Lawrence D. Cohen is an American screenwriter and producer, best known for his work on several adaptations of Stephen King's Carrie, including Brian De Palma's 1976 film and Kimberly Peirce's 2013 film.

==Career==
Carrie was both the first Stephen King novel to be published and the first to be adapted into a feature film. During an interview in 2010, King said he was 26 years old at the time and was paid just $2,500 for the film rights, but added, "I was fortunate to have that happen to my first book." Cohen was hired, and scripted the first draft, which closely followed the novel's intentions. United Artists, the studio behind the film, accepted the second draft but only allocated director De Palma a budget of $1.6 million. Certain scripted scenes were omitted from the final version, due to finance. Several decades later, he would oversee rewrites on the 2013 remake.

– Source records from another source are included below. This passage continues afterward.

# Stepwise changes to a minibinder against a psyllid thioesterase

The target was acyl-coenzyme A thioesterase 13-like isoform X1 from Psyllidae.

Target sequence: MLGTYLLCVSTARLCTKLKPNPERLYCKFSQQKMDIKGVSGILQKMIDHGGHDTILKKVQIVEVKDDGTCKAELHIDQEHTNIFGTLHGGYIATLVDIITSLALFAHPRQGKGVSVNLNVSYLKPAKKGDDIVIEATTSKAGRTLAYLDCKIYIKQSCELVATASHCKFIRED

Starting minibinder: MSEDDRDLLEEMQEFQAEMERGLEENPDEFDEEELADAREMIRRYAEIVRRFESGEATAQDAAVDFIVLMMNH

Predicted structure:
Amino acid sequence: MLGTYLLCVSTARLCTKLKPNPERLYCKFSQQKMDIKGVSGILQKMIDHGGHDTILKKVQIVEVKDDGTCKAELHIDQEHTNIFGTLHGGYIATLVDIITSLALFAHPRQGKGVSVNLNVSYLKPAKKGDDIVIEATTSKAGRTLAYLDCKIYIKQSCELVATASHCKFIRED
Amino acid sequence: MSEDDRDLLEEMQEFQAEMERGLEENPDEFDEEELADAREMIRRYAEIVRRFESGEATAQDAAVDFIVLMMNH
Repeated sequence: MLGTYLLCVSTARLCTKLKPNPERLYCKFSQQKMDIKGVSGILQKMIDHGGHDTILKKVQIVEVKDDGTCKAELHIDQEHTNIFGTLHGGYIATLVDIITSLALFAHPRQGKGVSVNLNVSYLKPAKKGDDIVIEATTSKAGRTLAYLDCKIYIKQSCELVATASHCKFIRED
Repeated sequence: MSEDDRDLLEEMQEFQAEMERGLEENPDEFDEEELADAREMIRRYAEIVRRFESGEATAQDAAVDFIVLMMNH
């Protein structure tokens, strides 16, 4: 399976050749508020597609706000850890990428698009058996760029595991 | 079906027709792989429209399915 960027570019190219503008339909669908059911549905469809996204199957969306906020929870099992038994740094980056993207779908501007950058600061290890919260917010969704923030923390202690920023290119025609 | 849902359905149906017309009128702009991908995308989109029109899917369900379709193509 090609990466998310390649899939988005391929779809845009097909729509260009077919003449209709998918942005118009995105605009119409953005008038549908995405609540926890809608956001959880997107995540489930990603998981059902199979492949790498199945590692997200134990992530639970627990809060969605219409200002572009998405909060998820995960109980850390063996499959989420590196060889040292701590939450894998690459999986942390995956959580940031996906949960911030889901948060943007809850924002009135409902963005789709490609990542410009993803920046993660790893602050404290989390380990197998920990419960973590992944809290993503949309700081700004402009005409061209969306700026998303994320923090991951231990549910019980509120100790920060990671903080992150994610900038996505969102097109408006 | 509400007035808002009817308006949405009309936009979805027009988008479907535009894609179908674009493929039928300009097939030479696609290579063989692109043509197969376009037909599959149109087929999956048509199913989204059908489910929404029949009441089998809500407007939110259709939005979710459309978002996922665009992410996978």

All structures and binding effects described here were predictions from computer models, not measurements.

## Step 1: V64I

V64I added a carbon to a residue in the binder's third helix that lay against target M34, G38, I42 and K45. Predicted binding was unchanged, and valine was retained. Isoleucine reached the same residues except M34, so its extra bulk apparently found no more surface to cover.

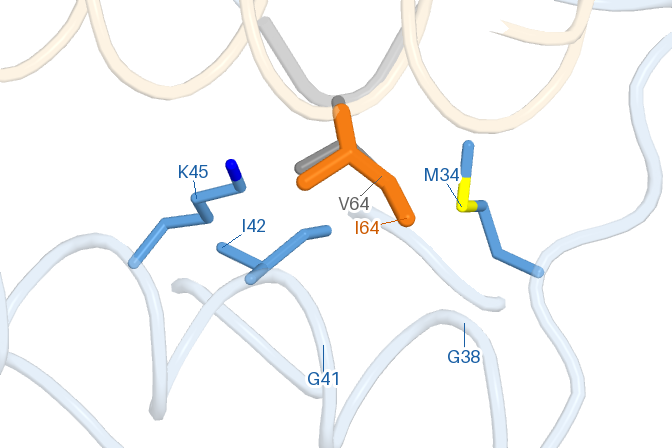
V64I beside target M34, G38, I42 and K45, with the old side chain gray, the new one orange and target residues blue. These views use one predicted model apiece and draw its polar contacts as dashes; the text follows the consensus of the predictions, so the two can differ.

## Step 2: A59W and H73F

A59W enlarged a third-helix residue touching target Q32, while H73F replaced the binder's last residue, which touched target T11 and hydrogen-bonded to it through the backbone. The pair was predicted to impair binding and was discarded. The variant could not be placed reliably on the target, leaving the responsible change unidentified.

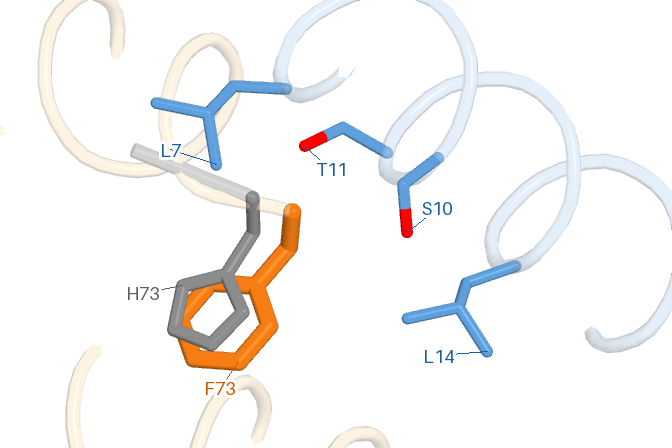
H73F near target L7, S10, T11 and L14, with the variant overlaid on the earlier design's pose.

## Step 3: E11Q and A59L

Following this Cohen scripted a simplified film adaptation of Peter Straub's novel Ghost Story in 1981. He also adapted two other King novels to television miniseries, the 1990 version of It and the 1993 version of The Tommyknockers. In 2001, he wrote an adaptation of the musical South Pacific. Several new scenes, such as Nellie and Emile's first meeting at the officer's club, were added, and a new character was created to serve as Nellie's best friend and confidante. In 2006, he wrote a segment for the TV series Nightmares & Dreamscapes: From the Stories of Stephen King.

In 1981, Cohen began to work on a musical adaptation of Carrie, which premiered in 1988 on Broadway to negative reviews and closed after only 16 previews and 5 performances. In 2012, the musical was revived Off Broadway for a limited engagement at the Lucille Lortel Theatre (with Cohen revising the book). He appeared in a 2021 documentary film Pennywise: The Story of It.